The market hasn't made logical sense in some time. Depending on the location the OP is in, it may be as good of time as any to buy. If rates go down, you have the option to refinance, and if he's in a good area, home prices will remain static or keep rising.
At some point you have to be right. I believe there will be a correction, but when is the biggest question. He could be waiting for years. Or days.
Posted on 5/9/24 at 11:06 am to Bard
quote:
Wait. Foreclosures, delinquencies and bankruptcies have been on the rise since their post-COVID lows. They are still all relatively low but their rise as we look to be heading into a recessionary (or stagflation) period means they are likely to increase (and increase fast if the consumer debt bubble pops). That means more supply, meaning prices drop. Once inflation is tamed the Fed will begin dropping rates, that's when it will be time to buy.

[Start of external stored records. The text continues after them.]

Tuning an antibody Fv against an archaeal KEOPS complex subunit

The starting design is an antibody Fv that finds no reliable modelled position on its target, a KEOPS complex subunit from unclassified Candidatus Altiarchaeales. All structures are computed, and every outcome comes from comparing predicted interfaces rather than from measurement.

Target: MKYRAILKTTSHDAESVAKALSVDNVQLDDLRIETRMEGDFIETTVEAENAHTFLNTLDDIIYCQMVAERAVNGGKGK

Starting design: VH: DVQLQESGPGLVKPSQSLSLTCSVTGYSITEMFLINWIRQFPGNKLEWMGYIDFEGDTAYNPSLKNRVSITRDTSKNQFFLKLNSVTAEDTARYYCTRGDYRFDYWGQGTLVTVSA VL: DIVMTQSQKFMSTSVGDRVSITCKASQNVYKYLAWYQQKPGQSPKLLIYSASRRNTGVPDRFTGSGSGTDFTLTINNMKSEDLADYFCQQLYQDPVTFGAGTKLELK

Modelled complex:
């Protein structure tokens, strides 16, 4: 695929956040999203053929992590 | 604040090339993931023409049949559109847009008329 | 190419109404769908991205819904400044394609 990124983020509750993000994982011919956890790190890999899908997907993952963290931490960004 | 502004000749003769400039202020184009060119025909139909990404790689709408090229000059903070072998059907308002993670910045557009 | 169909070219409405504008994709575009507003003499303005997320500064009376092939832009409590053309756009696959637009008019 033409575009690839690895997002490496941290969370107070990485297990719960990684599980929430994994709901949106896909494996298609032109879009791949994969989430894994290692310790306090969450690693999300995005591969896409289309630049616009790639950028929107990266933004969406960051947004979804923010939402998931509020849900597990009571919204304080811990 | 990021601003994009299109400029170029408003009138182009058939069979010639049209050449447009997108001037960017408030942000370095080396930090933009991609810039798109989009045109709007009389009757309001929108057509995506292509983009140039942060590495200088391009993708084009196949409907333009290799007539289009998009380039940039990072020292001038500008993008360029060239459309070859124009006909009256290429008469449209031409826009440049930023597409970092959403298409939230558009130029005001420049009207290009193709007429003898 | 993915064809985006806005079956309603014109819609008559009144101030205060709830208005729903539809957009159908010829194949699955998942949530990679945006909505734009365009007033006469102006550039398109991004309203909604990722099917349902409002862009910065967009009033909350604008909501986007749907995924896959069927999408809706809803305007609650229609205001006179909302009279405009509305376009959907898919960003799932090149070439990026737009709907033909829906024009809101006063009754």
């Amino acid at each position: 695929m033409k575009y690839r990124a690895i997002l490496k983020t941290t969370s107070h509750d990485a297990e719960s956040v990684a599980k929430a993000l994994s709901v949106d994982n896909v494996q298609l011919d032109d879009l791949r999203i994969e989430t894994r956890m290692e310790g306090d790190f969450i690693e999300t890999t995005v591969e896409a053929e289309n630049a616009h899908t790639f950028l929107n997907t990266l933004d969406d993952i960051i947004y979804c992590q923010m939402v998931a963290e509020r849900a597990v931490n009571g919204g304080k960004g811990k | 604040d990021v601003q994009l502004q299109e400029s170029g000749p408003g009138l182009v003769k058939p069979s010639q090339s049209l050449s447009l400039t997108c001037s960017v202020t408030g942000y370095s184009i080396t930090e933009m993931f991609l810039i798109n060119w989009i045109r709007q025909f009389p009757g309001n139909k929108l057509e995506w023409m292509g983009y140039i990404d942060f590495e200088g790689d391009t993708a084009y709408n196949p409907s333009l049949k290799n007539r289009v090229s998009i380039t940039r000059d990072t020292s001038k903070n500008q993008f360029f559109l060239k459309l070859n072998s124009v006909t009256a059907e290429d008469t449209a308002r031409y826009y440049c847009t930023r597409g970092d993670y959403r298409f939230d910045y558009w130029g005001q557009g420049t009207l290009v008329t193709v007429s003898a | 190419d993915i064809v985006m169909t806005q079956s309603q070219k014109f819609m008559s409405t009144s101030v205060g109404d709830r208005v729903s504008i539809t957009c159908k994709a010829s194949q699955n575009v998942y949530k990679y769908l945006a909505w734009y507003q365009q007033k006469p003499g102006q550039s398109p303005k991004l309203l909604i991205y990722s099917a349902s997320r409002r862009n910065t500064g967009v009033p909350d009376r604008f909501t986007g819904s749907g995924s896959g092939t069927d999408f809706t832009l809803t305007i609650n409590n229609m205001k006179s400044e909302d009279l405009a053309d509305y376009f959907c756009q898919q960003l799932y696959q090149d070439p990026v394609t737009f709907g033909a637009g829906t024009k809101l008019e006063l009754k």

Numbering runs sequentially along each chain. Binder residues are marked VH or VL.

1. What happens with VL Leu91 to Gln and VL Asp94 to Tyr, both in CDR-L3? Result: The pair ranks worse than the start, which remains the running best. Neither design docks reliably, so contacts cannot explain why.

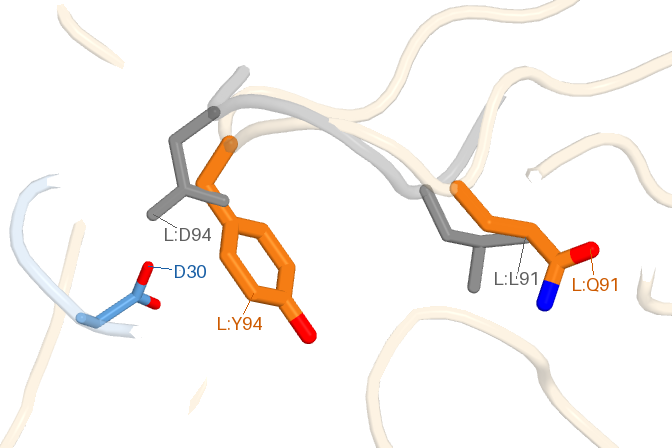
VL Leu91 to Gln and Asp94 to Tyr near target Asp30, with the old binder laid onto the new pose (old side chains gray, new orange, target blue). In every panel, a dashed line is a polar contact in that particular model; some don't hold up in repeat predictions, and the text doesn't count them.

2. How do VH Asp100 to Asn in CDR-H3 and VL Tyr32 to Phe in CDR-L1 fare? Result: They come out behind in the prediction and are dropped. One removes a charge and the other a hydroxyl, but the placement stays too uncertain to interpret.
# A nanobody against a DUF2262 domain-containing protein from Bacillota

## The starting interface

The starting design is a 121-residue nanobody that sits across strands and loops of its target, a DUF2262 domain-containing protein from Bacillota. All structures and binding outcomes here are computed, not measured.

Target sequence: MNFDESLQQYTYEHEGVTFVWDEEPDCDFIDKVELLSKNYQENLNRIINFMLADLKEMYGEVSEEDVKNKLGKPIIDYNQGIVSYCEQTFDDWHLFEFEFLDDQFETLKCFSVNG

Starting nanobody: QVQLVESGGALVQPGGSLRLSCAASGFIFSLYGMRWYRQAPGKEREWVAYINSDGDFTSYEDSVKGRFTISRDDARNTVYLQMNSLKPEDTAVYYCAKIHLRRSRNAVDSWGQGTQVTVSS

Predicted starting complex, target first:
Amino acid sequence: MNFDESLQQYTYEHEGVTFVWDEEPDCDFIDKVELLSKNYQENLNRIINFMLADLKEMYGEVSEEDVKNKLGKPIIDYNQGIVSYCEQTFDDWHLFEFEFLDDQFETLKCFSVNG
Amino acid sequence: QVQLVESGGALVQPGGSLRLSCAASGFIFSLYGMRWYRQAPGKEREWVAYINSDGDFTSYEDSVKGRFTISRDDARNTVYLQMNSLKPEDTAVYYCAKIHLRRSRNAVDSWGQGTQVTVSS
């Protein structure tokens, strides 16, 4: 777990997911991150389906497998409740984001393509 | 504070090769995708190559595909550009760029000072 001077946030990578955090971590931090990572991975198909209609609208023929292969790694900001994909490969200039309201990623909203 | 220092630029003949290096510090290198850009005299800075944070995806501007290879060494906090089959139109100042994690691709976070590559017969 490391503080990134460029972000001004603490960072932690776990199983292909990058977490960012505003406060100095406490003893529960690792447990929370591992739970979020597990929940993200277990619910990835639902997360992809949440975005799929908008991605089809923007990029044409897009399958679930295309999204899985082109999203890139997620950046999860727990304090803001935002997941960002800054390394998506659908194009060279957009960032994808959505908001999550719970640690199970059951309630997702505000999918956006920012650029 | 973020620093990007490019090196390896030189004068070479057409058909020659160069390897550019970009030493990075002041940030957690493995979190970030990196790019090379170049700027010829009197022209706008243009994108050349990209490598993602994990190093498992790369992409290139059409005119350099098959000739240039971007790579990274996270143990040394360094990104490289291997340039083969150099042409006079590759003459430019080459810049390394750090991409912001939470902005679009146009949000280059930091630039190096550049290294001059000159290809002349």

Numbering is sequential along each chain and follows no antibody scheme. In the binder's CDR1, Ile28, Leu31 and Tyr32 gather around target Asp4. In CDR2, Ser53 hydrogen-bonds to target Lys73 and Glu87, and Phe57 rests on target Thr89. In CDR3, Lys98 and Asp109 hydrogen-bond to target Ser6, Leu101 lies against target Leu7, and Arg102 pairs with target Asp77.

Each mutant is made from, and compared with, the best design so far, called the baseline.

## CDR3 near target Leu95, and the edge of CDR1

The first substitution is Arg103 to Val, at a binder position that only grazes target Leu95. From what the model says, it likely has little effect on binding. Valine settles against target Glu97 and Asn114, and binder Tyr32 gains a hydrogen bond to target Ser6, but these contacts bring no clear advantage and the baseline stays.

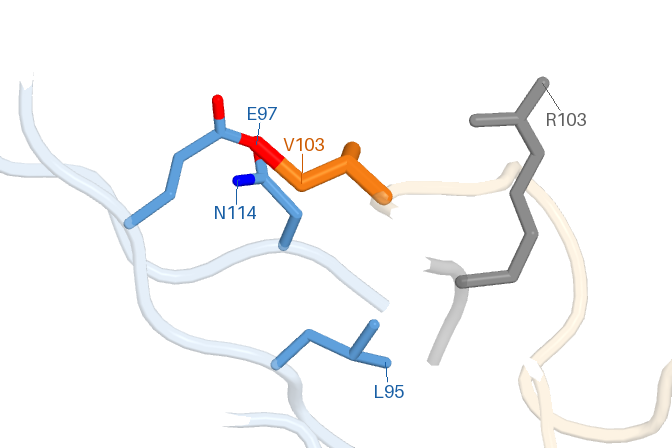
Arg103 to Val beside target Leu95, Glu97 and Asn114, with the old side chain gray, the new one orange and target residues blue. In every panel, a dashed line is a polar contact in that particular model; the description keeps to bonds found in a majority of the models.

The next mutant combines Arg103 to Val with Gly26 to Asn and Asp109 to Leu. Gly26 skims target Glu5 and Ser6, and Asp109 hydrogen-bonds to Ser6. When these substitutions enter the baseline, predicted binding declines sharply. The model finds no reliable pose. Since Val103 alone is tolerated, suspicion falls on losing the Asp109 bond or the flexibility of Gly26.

Your article is from 2019...
Posted on 5/9/24 at 12:13 pm to Bard
quote:
Foreclosures, delinquencies and bankruptcies have been on the rise since their post-COVID lows
The article you linked states that 46% of mortgages are equity rich, meaning the value of the home is at least twice what is owed on the home. 2.7% are seriously underwater. I don’t see the correlation between those numbers and your suggestion that OP should wait.
96% of commercial and 97% of residential loans are in good standing. That is strong.
Bankruptcy filings were up 14% in the first quarter, so there is some anecdotal evidence that more are coming, but these are based on YOY filings, which have been low since Covid.
Foreclosures in Q1 were actually down YOY (they were up compared to Q4 2023, but down YOY). Also, WA foreclosures rank very low nationally.
I am not sure this data supports the suggestion to wait.